Elegir una carrera universitaria sigue siendo una de las decisiones más determinantes para los jóvenes en Colombia, pero también una de las más inciertas.

La falta de información, el desconocimiento de las propias habilidades y las expectativas poco realistas están impulsando un fenómeno que tiene efectos académicos, económicos y sociales: la deserción temprana.
Según el informe Education at a Glance 2025 de la OCDE, el 22 % de los estudiantes abandona sus estudios durante el primer año.
En Colombia, la situación refleja una brecha estructural: de cada 100 jóvenes que ingresan a la educación superior, apenas 43 logran graduarse, de acuerdo con cifras del Banco Mundial y el Ministerio de Educación. Además, cerca del 9 % deserta por haber elegido una carrera equivocada o por insatisfacción con el programa académico.
El impacto va más allá de lo educativo. Perder un año universitario puede representar una carga económica considerable para las familias.

Las matrículas pueden oscilar desde $7,7 millones en universidades públicas hasta más de $70 millones en privadas, sin incluir gastos de manutención que, en ciudades como Bogotá, pueden superar los $18 millones anuales.

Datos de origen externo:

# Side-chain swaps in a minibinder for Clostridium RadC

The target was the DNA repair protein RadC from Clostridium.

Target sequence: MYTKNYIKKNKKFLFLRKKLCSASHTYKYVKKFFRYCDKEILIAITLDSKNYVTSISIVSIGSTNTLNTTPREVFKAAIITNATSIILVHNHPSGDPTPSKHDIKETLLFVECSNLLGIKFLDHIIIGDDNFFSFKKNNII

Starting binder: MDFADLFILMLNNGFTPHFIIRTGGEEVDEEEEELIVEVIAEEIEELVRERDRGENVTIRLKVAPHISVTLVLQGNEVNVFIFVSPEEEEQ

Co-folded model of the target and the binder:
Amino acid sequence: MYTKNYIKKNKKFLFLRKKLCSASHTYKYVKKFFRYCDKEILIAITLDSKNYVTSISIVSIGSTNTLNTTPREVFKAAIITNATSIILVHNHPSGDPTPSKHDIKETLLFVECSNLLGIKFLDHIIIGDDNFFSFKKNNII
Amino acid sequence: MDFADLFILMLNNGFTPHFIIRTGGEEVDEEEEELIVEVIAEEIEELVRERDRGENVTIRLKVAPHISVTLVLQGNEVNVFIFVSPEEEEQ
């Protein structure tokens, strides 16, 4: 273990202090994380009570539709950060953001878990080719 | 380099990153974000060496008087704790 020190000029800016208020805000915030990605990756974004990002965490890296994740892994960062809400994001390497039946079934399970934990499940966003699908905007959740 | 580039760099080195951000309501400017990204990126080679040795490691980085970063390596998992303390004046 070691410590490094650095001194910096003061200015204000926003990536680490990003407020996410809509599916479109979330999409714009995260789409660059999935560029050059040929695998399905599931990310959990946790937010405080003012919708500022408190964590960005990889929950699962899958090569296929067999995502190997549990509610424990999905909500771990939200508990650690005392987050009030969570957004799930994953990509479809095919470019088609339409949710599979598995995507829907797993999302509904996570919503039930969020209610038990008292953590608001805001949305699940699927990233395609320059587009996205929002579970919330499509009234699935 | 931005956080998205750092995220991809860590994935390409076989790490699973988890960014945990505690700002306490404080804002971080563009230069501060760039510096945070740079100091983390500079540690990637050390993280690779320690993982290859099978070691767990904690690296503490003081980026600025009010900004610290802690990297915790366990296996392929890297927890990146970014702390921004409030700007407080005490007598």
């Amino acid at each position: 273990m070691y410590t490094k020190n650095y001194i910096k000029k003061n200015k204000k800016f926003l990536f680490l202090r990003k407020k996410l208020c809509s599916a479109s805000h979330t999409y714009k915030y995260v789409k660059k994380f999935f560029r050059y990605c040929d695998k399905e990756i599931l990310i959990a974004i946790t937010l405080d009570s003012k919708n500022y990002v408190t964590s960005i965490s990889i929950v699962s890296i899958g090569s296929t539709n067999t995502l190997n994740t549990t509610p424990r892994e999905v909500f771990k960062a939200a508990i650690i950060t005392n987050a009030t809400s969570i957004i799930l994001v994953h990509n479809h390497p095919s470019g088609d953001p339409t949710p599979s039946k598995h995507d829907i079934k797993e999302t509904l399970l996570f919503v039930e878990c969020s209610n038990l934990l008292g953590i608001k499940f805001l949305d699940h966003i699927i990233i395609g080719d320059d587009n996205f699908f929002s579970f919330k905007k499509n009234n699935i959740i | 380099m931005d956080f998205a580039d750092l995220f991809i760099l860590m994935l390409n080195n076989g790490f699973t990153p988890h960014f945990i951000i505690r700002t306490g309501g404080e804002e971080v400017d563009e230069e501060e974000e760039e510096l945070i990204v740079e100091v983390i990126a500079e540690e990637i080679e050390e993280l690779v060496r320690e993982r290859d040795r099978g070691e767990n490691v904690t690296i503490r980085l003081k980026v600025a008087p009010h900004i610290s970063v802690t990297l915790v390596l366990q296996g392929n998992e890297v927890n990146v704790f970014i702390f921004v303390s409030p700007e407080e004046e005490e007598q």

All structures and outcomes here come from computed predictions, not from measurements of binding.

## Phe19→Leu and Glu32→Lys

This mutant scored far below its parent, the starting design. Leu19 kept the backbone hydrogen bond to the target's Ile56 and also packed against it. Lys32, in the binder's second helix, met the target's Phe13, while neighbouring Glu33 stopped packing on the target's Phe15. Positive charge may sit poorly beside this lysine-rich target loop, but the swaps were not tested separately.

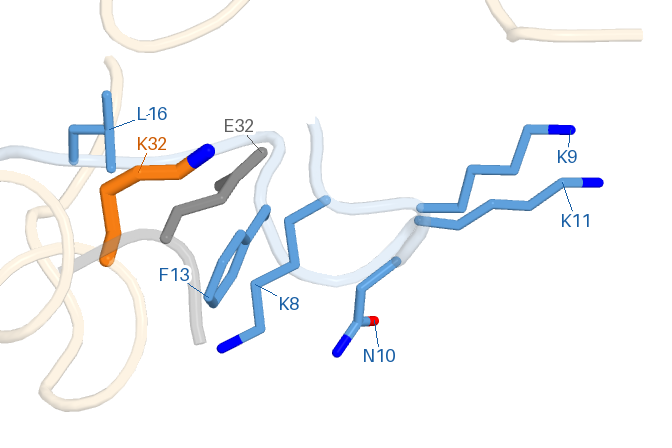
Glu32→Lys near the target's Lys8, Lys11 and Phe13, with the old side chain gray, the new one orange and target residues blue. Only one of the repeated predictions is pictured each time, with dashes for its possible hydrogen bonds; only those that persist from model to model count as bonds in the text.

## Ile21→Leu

A nivel agregado, la deserción universitaria implica pérdidas cercanas a $2,8 billones al año en talento y productividad no aprovechados.
A este costo se suma el tiempo. Muchos jóvenes retrasan su ingreso al mercado laboral al cambiar de carrera o abandonar sus estudios, lo que se traduce en ingresos que dejan de percibir y en trayectorias profesionales más fragmentadas.
También hay un componente emocional: frustración, incertidumbre y pérdida de confianza en el proceso formativo.
Entre las causas más frecuentes se encuentran la falta de orientación vocacional y la toma de decisiones basada en percepciones más que en información concreta.
En muchos casos, los estudiantes eligen carreras influenciados por expectativas sociales o desconocen las exigencias reales de cada profesión, lo que genera un desajuste temprano entre lo que esperan y lo que encuentran.
“El impacto de estas decisiones no se limita a lo académico o emocional; cada cambio de carrera o deserción implica tiempo, expectativas y recursos que difícilmente se recuperan, tanto para los jóvenes como para sus familias”, explicó Leonardo Laverde, CEO de Lifeducation International.
Frente a este panorama, han surgido iniciativas enfocadas en fortalecer el proceso de decisión. Entre ellas, el campamento de verano Identidad, propósito de vida y proyección profesional, que se realizará entre el 29 de junio y el 4 de julio, busca ofrecer herramientas de autoconocimiento, exploración vocacional y acercamiento a la oferta académica.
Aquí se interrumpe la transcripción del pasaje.